**EXERCISE DETAILS:** Please copy out the entries until you have copied the line that contains "The target was", beginning with the first line.

**DATA LISTING:**
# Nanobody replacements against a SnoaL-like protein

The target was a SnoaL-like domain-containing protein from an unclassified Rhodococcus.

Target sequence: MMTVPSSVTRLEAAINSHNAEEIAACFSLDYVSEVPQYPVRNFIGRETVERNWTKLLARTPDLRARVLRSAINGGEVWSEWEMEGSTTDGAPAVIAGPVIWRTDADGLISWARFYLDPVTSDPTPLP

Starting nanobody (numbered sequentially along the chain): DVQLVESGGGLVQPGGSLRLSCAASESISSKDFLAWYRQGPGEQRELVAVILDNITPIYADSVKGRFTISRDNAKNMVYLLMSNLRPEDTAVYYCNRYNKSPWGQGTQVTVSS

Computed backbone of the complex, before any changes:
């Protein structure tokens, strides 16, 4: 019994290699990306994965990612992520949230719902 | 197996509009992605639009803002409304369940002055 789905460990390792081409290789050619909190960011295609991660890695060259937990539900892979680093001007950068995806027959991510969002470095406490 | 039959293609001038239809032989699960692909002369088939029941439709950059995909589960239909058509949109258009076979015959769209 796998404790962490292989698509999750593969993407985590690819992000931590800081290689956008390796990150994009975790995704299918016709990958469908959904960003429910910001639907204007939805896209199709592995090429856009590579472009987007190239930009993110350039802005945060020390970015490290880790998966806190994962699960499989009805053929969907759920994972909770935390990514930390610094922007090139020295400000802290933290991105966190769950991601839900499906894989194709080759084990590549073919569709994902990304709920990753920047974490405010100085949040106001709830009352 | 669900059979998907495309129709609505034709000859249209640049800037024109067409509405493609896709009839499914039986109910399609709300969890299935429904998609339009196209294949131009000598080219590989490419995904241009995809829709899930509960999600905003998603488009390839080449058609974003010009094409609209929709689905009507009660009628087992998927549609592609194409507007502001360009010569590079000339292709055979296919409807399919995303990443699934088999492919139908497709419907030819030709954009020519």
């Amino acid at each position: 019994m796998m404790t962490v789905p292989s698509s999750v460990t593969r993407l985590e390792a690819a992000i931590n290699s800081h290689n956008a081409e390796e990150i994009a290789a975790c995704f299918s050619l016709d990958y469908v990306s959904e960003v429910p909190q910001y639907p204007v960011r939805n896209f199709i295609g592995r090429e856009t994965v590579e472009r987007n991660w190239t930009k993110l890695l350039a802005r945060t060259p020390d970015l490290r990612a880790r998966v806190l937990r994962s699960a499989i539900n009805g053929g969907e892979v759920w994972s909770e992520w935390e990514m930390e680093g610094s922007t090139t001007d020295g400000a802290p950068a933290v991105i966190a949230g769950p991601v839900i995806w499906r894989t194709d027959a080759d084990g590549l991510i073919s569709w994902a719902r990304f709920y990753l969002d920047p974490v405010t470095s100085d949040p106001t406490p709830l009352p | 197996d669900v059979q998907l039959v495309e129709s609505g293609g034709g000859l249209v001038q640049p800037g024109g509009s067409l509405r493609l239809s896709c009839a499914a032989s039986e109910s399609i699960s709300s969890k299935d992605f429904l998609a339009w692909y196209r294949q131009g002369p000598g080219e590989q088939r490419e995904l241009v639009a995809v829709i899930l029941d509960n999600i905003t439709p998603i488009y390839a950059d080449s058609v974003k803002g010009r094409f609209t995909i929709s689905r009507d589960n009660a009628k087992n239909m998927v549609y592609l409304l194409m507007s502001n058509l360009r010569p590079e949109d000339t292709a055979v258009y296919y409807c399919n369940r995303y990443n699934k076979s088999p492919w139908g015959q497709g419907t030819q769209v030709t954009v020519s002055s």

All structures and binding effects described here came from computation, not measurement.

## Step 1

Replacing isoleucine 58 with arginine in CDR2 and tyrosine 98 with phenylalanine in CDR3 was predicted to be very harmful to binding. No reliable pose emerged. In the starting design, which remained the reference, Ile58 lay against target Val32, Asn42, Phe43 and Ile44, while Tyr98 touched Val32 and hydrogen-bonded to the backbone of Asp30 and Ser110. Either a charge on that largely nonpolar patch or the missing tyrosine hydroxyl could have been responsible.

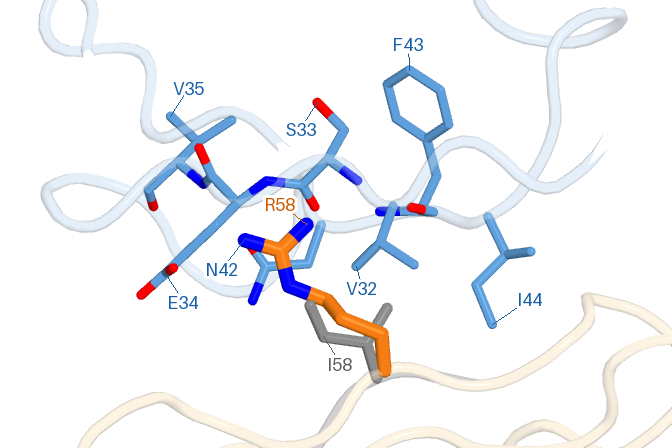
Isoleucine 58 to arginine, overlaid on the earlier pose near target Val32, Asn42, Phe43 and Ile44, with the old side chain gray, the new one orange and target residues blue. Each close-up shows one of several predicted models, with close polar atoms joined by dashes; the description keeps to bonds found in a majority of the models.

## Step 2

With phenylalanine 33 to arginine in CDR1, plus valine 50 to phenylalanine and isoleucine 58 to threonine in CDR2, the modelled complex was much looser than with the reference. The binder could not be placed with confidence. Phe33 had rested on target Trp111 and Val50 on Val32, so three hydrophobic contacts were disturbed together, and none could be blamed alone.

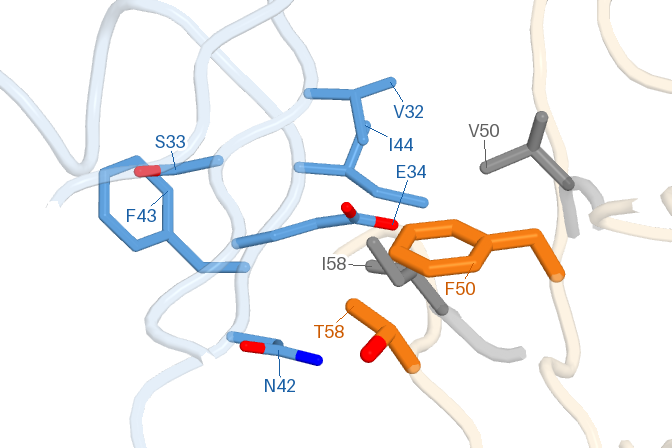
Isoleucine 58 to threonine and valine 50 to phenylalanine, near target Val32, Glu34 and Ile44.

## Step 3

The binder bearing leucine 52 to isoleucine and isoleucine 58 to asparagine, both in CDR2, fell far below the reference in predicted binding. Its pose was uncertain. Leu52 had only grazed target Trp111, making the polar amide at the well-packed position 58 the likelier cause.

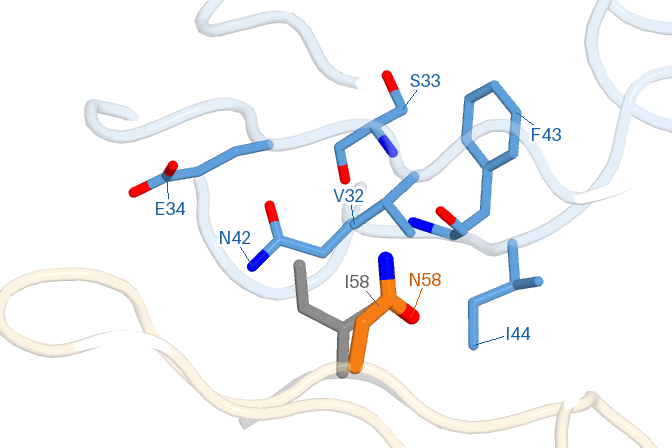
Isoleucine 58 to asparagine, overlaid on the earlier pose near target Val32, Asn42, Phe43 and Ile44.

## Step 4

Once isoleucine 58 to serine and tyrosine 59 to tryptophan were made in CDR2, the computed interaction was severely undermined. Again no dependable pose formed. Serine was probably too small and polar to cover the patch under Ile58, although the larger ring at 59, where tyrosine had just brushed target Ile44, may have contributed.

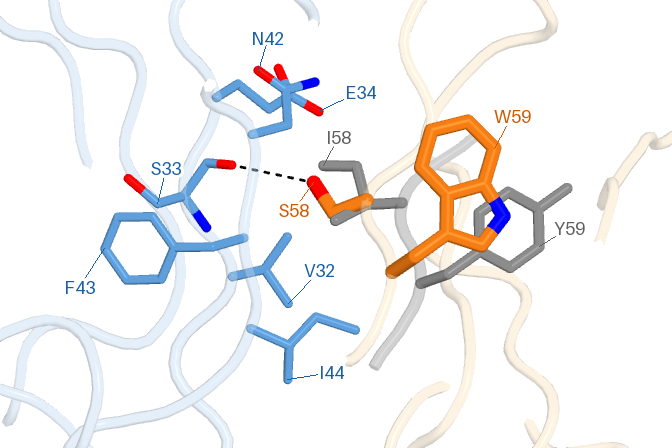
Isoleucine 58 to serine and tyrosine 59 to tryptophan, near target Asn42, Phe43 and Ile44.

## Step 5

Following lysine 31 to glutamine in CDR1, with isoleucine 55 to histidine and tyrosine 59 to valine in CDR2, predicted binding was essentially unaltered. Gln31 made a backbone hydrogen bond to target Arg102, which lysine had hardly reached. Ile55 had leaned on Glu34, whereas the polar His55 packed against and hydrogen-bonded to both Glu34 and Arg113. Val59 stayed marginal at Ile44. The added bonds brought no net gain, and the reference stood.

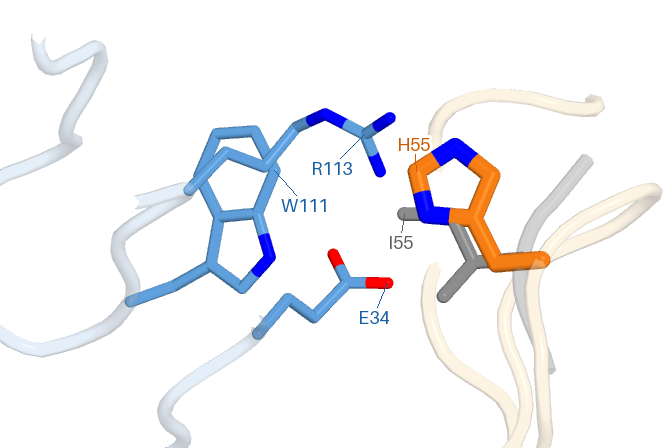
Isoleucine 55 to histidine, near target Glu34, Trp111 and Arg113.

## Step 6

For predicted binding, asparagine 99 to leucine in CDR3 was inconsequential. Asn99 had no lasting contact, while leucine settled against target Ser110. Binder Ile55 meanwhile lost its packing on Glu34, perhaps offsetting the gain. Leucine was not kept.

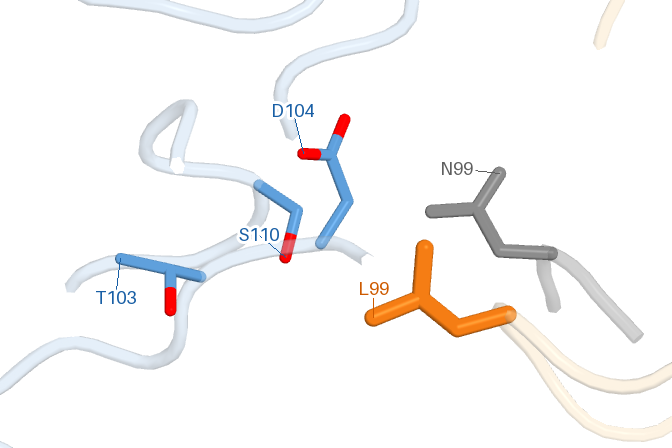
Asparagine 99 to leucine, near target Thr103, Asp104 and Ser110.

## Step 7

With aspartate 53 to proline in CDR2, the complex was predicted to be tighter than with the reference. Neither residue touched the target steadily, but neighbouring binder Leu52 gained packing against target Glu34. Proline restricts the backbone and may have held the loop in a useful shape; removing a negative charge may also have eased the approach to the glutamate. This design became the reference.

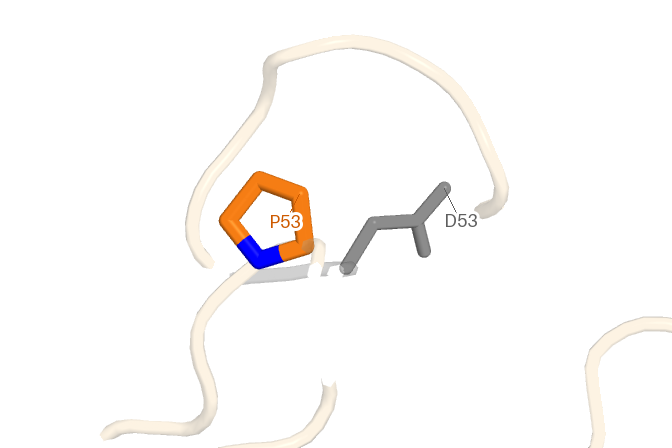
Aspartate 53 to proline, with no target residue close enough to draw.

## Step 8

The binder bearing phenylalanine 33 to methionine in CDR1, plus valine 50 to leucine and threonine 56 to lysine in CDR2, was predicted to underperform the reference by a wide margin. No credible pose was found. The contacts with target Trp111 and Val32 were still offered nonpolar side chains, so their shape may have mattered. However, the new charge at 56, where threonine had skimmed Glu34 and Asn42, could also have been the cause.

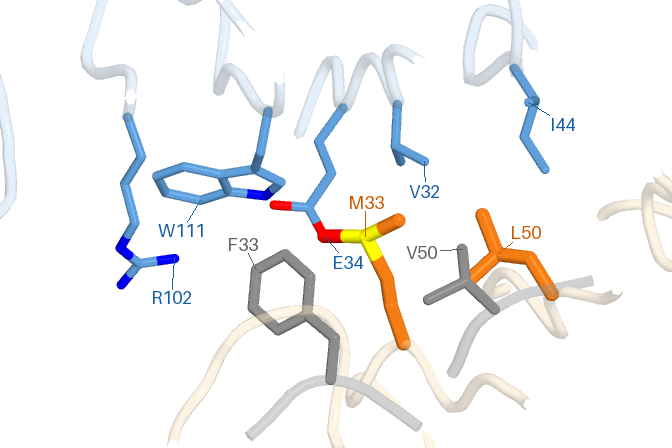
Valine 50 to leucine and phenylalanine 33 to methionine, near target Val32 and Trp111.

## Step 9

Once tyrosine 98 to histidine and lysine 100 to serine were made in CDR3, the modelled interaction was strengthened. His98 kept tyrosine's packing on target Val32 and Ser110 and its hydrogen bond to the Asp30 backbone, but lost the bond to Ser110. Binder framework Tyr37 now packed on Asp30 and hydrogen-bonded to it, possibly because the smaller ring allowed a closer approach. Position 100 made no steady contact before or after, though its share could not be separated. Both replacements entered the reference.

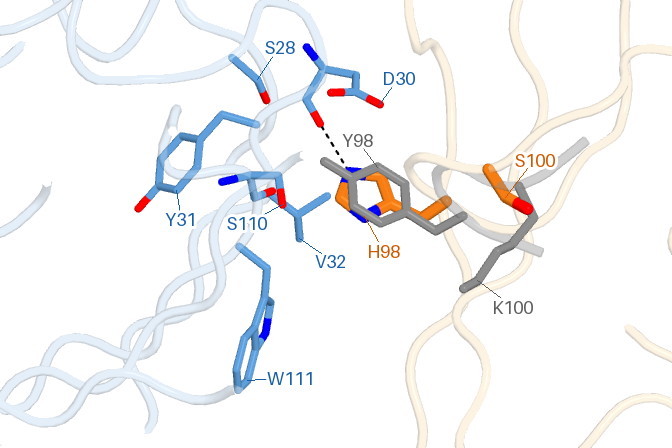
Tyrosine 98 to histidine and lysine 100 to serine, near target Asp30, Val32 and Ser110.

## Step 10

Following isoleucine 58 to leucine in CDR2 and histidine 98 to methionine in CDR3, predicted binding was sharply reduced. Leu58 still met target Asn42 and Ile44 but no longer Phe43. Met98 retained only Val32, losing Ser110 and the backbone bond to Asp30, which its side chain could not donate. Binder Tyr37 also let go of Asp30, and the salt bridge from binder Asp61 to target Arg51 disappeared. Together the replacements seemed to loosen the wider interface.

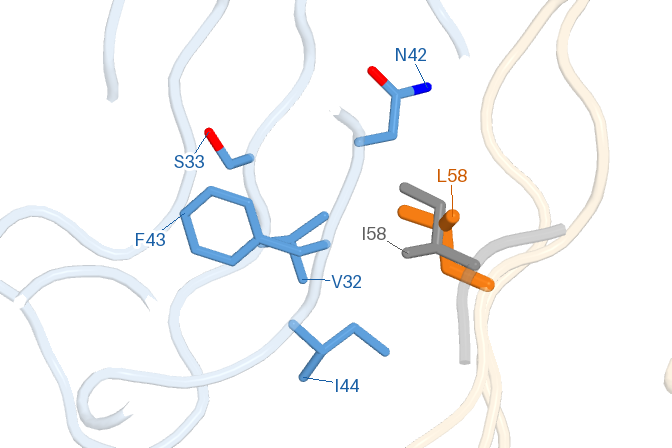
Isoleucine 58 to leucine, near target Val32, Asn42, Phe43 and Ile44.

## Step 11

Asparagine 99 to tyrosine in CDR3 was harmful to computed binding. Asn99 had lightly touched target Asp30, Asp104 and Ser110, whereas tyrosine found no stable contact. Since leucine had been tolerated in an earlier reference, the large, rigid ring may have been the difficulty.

**RESPONSE TO THIS TASK:**
# Nanobody replacements against a SnoaL-like protein

The target was a SnoaL-like domain-containing protein from an unclassified Rhodococcus.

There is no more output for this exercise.